For the records below, tally the lines that contain "which" and give only that number.

BEGIN DATA TO USE

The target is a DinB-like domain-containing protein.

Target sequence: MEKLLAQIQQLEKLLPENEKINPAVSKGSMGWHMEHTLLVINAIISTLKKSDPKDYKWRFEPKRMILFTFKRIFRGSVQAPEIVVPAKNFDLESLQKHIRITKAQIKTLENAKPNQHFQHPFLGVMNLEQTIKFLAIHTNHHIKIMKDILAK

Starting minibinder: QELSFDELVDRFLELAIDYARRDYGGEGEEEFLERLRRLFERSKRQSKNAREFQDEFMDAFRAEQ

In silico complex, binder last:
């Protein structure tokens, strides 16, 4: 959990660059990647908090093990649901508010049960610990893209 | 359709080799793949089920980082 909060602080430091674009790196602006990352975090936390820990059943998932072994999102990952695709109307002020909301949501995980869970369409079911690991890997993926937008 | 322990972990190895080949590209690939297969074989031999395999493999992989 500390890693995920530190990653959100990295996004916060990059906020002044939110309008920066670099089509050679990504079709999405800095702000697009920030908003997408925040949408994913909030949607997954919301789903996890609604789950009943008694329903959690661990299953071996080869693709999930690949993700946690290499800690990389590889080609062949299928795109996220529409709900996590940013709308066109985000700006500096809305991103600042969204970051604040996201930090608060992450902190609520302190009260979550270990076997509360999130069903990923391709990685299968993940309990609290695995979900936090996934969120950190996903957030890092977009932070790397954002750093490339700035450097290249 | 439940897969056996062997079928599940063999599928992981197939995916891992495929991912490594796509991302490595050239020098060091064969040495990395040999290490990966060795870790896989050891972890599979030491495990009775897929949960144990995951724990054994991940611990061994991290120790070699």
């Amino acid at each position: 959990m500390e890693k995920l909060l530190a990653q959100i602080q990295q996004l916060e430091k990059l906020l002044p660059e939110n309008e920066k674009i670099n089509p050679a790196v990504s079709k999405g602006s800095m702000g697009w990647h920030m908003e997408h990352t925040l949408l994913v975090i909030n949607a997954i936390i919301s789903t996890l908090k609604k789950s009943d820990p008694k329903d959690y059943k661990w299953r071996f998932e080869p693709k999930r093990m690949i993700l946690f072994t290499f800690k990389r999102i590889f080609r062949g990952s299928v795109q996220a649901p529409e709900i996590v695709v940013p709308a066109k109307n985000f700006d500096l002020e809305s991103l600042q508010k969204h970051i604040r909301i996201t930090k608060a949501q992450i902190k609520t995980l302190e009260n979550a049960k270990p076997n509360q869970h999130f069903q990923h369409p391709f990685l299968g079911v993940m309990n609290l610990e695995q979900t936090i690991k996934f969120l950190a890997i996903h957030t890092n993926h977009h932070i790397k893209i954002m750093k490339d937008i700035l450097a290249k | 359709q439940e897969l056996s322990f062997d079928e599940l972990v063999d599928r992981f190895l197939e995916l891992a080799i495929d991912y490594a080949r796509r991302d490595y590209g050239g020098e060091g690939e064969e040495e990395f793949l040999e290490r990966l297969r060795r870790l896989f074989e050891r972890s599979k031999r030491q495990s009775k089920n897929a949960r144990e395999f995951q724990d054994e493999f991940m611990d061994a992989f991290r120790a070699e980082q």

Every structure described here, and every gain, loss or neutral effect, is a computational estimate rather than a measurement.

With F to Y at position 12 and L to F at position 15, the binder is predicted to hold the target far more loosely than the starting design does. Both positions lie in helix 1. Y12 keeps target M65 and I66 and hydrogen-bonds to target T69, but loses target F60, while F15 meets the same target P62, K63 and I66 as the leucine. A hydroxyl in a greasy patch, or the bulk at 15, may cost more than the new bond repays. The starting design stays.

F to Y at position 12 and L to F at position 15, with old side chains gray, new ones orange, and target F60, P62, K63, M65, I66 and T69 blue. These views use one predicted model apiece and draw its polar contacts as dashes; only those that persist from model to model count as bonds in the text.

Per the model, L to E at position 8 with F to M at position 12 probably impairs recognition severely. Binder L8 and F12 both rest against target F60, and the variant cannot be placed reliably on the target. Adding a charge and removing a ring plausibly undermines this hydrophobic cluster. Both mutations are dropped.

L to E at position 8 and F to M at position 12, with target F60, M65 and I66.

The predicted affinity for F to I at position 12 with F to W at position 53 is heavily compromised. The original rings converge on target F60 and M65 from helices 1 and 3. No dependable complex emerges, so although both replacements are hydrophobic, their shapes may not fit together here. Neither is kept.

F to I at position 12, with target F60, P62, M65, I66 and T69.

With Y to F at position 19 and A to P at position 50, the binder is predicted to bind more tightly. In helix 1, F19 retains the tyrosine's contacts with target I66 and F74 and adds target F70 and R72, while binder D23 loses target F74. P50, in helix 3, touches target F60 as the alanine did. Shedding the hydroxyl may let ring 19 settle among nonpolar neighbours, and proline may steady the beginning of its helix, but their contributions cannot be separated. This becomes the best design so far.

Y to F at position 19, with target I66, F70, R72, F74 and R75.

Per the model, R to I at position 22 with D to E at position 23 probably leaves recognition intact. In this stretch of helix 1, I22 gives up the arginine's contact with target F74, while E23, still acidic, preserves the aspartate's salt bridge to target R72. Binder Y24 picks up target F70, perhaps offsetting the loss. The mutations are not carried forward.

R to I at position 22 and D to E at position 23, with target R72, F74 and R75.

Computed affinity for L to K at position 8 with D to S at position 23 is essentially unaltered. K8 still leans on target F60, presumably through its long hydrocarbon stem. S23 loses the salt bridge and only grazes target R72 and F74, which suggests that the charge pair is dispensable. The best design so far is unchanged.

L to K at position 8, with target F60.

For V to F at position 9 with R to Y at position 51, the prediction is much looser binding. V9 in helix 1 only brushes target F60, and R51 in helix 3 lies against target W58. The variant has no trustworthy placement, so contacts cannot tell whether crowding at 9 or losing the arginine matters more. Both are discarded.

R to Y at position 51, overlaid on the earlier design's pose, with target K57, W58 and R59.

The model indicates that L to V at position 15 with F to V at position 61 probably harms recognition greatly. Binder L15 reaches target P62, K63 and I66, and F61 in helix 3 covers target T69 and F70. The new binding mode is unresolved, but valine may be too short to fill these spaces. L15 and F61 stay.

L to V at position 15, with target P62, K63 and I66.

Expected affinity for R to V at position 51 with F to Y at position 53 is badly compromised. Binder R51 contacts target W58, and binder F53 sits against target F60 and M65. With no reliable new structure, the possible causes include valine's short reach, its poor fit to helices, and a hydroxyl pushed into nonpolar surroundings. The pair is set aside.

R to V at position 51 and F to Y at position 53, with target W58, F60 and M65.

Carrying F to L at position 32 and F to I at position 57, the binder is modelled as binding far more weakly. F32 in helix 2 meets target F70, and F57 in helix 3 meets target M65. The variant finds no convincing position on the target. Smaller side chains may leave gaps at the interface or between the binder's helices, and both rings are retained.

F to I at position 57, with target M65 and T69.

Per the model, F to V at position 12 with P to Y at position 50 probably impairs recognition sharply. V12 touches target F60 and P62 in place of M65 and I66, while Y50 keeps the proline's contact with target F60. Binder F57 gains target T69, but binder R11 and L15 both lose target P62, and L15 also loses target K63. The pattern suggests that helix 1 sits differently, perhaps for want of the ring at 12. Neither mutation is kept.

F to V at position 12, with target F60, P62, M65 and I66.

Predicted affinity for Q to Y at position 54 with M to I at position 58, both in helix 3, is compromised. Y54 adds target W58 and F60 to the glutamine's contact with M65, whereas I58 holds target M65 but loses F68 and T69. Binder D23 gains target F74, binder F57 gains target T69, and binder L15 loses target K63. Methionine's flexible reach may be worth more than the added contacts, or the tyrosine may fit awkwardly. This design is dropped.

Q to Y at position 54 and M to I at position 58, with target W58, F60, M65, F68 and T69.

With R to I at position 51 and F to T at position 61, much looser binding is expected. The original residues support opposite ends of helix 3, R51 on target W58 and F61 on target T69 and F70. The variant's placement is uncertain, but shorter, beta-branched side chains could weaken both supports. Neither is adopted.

END DATA TO USE
BEGIN DATA TO USE

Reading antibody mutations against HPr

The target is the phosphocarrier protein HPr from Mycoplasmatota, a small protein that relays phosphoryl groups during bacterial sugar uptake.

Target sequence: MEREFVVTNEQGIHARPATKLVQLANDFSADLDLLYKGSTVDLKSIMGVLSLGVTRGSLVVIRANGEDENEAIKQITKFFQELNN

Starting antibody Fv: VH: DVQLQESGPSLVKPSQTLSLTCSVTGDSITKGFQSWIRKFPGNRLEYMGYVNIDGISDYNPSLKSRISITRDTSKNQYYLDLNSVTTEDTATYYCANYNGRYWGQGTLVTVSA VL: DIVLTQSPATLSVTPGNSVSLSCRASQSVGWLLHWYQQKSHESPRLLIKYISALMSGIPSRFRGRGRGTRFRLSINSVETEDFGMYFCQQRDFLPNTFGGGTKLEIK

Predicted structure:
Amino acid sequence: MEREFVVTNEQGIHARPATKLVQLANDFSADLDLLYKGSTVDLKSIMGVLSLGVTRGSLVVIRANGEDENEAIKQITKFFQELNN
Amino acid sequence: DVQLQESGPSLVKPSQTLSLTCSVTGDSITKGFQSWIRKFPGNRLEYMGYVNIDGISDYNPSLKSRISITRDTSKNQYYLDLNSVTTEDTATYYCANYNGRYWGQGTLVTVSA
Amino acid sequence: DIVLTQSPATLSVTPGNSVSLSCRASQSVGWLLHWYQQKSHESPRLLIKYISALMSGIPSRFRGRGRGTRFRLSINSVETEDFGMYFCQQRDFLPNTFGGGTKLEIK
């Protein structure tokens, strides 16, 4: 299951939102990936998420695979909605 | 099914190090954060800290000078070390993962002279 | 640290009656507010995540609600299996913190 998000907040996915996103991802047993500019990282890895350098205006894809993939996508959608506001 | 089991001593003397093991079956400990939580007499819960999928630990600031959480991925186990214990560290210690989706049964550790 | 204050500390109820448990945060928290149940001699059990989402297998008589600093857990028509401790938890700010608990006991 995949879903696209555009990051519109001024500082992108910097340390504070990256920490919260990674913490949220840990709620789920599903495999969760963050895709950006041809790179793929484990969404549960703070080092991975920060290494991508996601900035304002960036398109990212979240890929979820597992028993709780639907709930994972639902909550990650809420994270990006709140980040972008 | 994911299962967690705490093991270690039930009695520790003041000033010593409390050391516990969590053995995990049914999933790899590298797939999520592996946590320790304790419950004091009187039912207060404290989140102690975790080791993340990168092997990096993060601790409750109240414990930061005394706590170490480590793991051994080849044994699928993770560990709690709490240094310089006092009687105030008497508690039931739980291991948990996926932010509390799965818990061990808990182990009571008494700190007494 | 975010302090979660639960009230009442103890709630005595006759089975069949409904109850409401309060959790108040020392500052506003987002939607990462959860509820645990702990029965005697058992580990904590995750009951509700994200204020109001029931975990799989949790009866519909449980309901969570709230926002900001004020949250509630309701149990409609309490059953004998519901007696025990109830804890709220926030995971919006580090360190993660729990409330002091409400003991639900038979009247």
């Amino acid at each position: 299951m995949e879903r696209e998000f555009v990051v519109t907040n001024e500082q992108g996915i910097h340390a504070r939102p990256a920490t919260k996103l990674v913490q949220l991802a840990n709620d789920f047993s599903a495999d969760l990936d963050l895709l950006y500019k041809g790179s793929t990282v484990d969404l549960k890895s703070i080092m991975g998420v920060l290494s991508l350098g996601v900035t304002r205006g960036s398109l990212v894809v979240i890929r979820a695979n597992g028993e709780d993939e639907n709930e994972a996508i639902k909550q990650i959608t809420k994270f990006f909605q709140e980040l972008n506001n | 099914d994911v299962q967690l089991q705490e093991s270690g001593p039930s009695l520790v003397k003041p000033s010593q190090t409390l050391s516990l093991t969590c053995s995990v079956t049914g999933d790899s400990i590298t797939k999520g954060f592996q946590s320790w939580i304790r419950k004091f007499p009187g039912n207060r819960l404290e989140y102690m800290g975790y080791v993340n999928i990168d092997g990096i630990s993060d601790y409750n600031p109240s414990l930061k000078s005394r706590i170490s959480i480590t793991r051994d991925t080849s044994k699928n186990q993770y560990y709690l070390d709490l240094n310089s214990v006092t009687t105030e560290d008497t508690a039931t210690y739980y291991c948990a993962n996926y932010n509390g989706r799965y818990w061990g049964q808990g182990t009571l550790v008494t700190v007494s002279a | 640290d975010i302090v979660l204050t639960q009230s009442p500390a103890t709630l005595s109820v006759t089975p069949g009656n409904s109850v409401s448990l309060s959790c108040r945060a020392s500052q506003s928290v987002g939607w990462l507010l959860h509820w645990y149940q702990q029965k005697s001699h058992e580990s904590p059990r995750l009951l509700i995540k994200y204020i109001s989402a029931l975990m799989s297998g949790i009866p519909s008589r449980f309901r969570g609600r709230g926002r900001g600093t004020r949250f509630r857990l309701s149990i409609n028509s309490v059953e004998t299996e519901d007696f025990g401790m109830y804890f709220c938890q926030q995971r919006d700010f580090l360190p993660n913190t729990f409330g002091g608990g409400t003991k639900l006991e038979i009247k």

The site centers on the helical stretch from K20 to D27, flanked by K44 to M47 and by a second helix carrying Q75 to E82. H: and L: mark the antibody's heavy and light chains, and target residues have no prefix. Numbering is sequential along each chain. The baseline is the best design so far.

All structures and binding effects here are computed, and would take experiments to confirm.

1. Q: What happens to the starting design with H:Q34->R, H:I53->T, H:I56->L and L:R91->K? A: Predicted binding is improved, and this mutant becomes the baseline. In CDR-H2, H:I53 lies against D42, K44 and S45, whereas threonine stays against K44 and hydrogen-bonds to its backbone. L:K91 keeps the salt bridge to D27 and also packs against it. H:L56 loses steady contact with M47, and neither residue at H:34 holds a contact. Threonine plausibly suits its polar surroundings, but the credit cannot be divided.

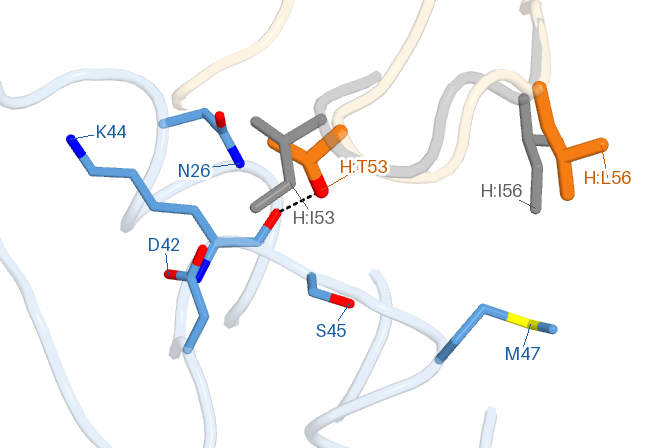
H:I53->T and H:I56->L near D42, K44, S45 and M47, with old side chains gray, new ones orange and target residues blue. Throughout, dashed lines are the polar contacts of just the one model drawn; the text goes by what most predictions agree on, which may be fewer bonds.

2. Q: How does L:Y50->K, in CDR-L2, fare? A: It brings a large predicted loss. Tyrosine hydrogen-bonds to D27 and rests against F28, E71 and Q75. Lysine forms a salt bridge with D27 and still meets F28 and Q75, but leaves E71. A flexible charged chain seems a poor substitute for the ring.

END DATA TO USE

• _EXERCISE SOLUTION_
2